Die Finanzbranche verteidigt sich mit dem Argument, dass Überziehungskredite nur zur Überbrückung dienten und die "finanzielle Flexibilität" des Kunden steigern sollten. Wer eine längerfristige Finanzierung benötige, sollte dafür andere Konsumentenkredite nutzen, erklärte der Zentrale Kreditausschuss, in dem die Spitzenverbände der Privatbanken, Sparkassen und Volks- und Raiffeisenbanken vertreten sind. "Diese gibt es zu deutlich günstigeren Konditionen." Außerdem müsse für Dispo-Zinsen Eigenkapital bereitgestellt werden, egal ob der Kredit in Anspruch genommen werde oder nicht. Auch das Ausfallrisiko eines solchen unbesicherten Kredits sei höher.
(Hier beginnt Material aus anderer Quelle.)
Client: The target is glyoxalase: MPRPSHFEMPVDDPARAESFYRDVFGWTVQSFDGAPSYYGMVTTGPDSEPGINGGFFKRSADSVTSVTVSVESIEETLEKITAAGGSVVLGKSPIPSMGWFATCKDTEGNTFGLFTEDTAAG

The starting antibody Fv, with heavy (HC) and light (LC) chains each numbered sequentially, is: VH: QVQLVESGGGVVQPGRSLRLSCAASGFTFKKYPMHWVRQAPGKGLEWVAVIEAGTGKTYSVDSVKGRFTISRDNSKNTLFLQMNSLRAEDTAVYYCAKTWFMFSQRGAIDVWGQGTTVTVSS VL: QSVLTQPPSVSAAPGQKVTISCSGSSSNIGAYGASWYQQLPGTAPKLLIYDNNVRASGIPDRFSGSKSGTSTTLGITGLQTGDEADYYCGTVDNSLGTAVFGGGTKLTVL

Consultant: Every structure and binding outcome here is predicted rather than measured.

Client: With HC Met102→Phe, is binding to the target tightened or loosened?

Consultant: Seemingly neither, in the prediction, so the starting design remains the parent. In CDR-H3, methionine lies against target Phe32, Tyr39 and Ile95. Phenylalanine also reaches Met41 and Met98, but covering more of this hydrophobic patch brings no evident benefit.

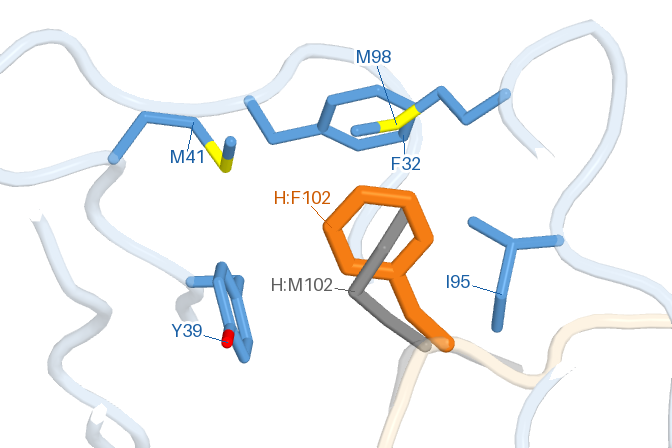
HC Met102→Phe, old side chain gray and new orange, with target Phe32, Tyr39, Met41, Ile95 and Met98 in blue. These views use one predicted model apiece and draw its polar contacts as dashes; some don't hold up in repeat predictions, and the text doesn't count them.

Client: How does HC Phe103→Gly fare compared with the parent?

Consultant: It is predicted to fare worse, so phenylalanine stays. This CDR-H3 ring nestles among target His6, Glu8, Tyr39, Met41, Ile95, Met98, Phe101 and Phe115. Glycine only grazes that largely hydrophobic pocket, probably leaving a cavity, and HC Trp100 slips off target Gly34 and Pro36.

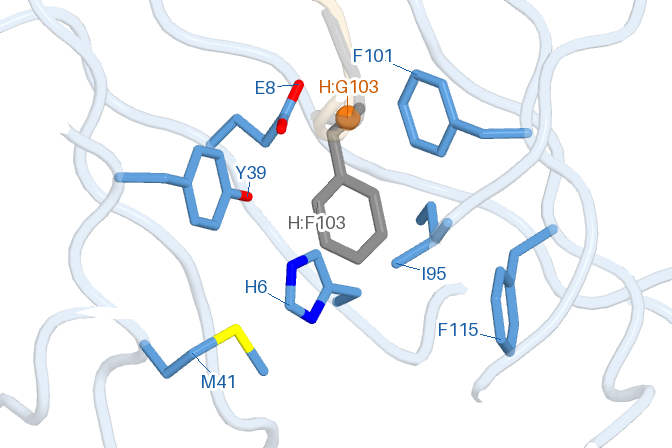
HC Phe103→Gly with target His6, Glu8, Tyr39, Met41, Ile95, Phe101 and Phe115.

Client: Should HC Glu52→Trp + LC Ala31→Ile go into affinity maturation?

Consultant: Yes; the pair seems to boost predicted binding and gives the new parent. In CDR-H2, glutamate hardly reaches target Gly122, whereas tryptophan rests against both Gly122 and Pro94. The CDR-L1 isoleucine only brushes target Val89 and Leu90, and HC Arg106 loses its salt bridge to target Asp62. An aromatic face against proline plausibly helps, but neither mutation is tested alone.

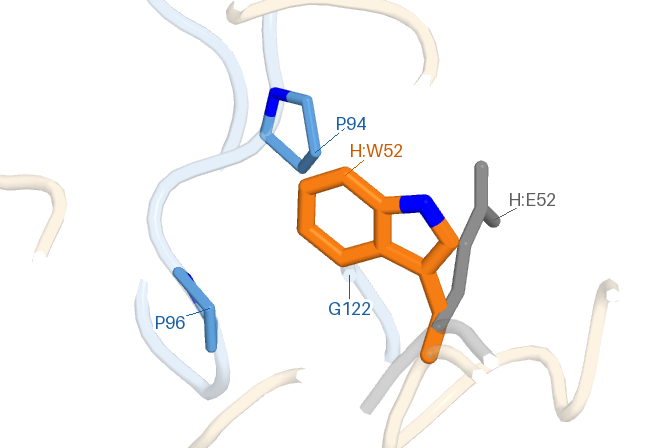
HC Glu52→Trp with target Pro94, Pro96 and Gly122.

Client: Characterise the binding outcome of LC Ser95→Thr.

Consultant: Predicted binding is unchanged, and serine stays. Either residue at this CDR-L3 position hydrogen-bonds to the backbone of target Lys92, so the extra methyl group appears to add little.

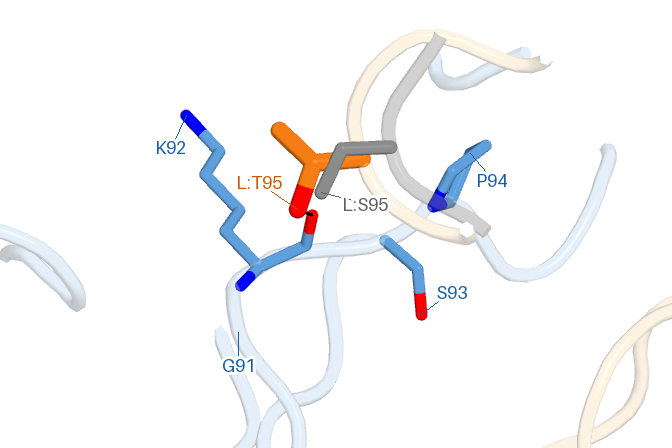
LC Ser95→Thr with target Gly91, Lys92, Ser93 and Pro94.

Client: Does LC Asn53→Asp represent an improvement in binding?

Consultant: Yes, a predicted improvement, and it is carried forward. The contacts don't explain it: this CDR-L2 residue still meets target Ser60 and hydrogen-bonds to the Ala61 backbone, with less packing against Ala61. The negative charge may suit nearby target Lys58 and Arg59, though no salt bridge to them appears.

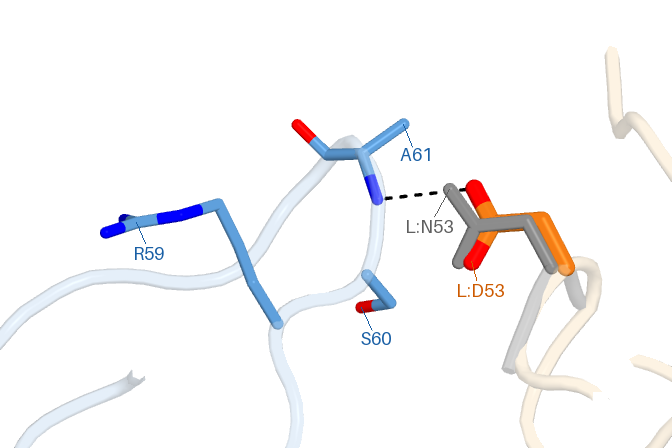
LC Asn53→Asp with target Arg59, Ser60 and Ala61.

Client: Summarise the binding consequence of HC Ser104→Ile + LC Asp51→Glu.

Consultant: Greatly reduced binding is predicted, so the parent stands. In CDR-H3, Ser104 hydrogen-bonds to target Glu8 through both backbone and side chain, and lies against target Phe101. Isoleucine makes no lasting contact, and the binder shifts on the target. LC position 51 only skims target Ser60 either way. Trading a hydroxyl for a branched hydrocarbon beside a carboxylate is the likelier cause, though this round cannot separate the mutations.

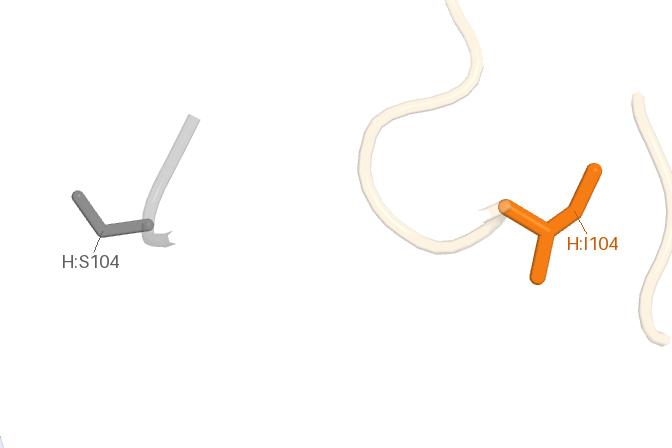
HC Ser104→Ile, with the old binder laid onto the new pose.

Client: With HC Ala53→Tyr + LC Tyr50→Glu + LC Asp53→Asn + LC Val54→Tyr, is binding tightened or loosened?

Die Verbraucherschützer halten dagegen, dass sich Banken seit der Finanzkrise Geld zu "Schnäppchenzinsen" besorgen können. Der Leitzins der Europäischen Zentralbank liegt derzeit auf einem Rekordtief von einem Prozent. Noch im Oktober 2008 befand sich der Zinssatz bei 4,25 Prozent. Fachleute gehen davon aus, dass Banken von dem billigen Geld noch bis weit in das nächste Jahr hinein profitieren können.

Den Trend zu niedrigen Zinsen hätten die Verbraucher vor allem bei ihren Spareinlagen zu spüren bekommen, sagte Tenhagen. "Denn die Zinsen für Tagesgeld und Festgeld kannten in den vergangenen Monaten und Jahren nur eine Richtung: nach unten."

Die Verbraucherzentrale NRW hatte am vergangenen Montag angekündigt, gegen zwei Banken vor Gericht zu ziehen, um niedrigere Dispo-Zinsen für Kunden erzwingen. Auch Verbraucherschutzministerin Ilse Aigner hatte sich auf die Seite der Kunden geschlagen und die Banken aufgefordert, sich bei der Zinsfestsetzung fair zu verhalten. "Zinsen von bis zu 17 Prozent halte ich angesichts der aktuellen Niedrigzinsphase für nicht begründbar", sagte die CSU-Politikerin.

Der Dispo-Zins gilt als Strafzins für die Überziehung des Kontos. Einen Anspruch darauf gibt es in der Regel nicht, die meisten Banken gewähren dies jedoch volljährigen Kunden mit regelmäßigem Einkommen. Üblich ist den Verbraucherschützern zufolge ein sogenannter Dispo-Rahmen, der das Zwei- bis Dreifache des monatlichen Zahlungseingangs beträgt. Kunden, die den Dispo-Kredit nicht schnell zurückzahlen können, sollten ihn in einen – meist günstigeren – Ratenkredit umwandeln, empfiehlt die Stiftung Warentest.